_Try it_
The required result is every line of the records that includes "repulsion".

_Exercise material_
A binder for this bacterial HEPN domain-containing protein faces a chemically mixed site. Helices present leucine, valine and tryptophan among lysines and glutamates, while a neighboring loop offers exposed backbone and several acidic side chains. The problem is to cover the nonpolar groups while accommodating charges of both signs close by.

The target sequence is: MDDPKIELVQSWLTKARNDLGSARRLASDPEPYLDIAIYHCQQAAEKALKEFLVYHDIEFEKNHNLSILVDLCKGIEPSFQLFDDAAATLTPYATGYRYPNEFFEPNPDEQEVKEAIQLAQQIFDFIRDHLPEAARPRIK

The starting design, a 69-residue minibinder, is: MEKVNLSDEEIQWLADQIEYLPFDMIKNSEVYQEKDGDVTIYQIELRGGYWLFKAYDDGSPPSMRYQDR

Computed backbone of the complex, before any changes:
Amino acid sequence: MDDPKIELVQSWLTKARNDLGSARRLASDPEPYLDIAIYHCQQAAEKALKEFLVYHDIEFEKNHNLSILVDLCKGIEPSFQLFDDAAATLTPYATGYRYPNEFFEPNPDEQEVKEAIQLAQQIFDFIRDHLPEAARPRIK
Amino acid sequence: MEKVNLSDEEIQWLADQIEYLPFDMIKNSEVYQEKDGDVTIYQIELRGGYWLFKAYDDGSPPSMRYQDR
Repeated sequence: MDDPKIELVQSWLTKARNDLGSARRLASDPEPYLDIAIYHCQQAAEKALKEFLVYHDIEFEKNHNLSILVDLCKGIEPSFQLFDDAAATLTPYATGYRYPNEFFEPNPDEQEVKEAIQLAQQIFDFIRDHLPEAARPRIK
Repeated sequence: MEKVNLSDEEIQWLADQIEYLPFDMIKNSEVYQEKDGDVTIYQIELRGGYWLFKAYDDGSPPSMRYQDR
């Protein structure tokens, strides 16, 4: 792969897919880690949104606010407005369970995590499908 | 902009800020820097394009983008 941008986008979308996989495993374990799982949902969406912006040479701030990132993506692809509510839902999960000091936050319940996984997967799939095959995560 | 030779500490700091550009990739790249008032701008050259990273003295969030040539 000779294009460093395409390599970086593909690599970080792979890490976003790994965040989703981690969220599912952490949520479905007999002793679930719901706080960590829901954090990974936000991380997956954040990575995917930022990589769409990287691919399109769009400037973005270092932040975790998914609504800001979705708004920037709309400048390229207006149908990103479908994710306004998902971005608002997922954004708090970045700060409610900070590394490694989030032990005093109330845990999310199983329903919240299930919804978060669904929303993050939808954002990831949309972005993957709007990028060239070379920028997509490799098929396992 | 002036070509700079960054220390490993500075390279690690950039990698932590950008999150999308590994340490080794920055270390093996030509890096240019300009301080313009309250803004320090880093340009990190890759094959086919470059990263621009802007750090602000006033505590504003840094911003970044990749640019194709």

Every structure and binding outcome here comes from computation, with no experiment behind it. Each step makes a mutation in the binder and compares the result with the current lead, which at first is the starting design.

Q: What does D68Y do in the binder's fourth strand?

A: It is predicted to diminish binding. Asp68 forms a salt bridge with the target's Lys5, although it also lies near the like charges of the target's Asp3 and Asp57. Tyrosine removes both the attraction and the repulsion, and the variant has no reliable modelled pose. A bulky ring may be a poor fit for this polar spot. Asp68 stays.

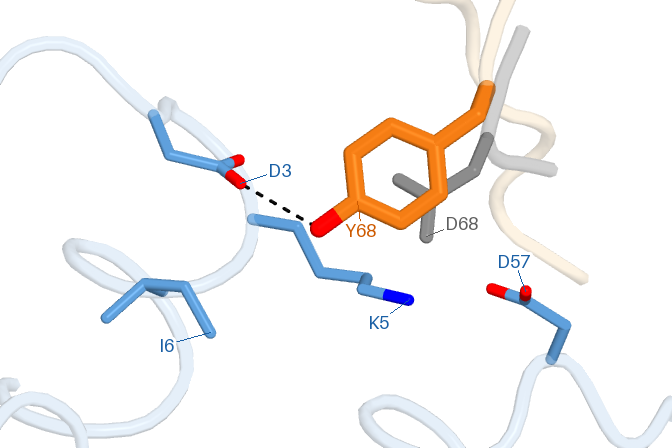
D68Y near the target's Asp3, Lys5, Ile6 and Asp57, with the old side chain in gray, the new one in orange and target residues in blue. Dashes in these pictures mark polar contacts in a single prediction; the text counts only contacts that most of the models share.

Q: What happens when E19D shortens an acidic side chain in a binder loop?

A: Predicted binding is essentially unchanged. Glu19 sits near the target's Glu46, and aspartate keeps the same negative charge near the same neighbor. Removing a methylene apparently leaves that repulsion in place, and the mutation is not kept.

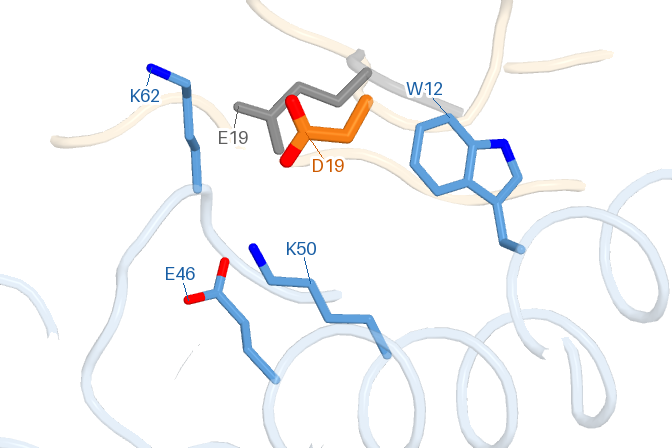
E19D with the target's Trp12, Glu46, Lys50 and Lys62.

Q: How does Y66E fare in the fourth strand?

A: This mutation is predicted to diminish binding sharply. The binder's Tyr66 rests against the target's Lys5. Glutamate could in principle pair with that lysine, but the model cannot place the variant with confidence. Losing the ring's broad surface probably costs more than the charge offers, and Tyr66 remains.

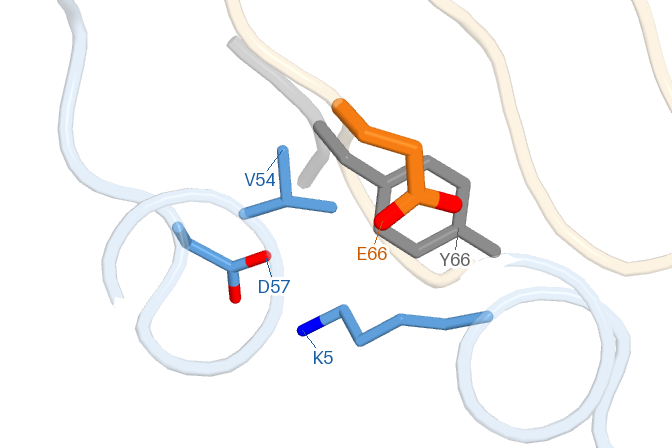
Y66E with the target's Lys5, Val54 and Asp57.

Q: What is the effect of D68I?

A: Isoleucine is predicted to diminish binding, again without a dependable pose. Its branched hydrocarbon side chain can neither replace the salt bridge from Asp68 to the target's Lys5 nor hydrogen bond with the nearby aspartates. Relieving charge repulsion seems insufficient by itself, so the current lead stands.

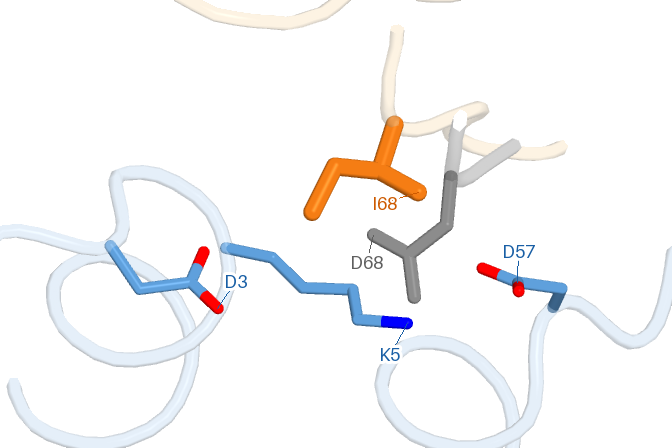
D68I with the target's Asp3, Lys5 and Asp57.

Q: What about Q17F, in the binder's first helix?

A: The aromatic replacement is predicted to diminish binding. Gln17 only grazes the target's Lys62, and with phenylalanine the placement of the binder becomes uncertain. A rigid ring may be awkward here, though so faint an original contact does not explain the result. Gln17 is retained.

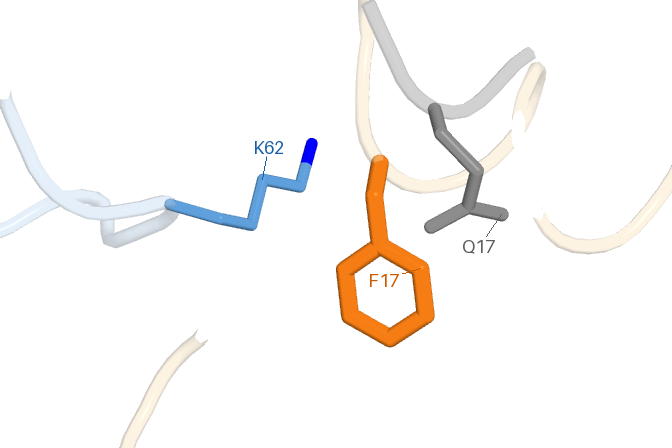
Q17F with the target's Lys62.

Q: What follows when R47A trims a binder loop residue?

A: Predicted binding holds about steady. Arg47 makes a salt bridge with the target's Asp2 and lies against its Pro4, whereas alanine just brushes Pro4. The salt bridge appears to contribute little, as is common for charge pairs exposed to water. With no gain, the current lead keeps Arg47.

_Solution to this problem_
A: It is predicted to diminish binding. Asp68 forms a salt bridge with the target's Lys5, although it also lies near the like charges of the target's Asp3 and Asp57. Tyrosine removes both the attraction and the repulsion, and the variant has no reliable modelled pose. A bulky ring may be a poor fit for this polar spot. Asp68 stays.
A: Predicted binding is essentially unchanged. Glu19 sits near the target's Glu46, and aspartate keeps the same negative charge near the same neighbor. Removing a methylene apparently leaves that repulsion in place, and the mutation is not kept.
A: Isoleucine is predicted to diminish binding, again without a dependable pose. Its branched hydrocarbon side chain can neither replace the salt bridge from Asp68 to the target's Lys5 nor hydrogen bond with the nearby aspartates. Relieving charge repulsion seems insufficient by itself, so the current lead stands.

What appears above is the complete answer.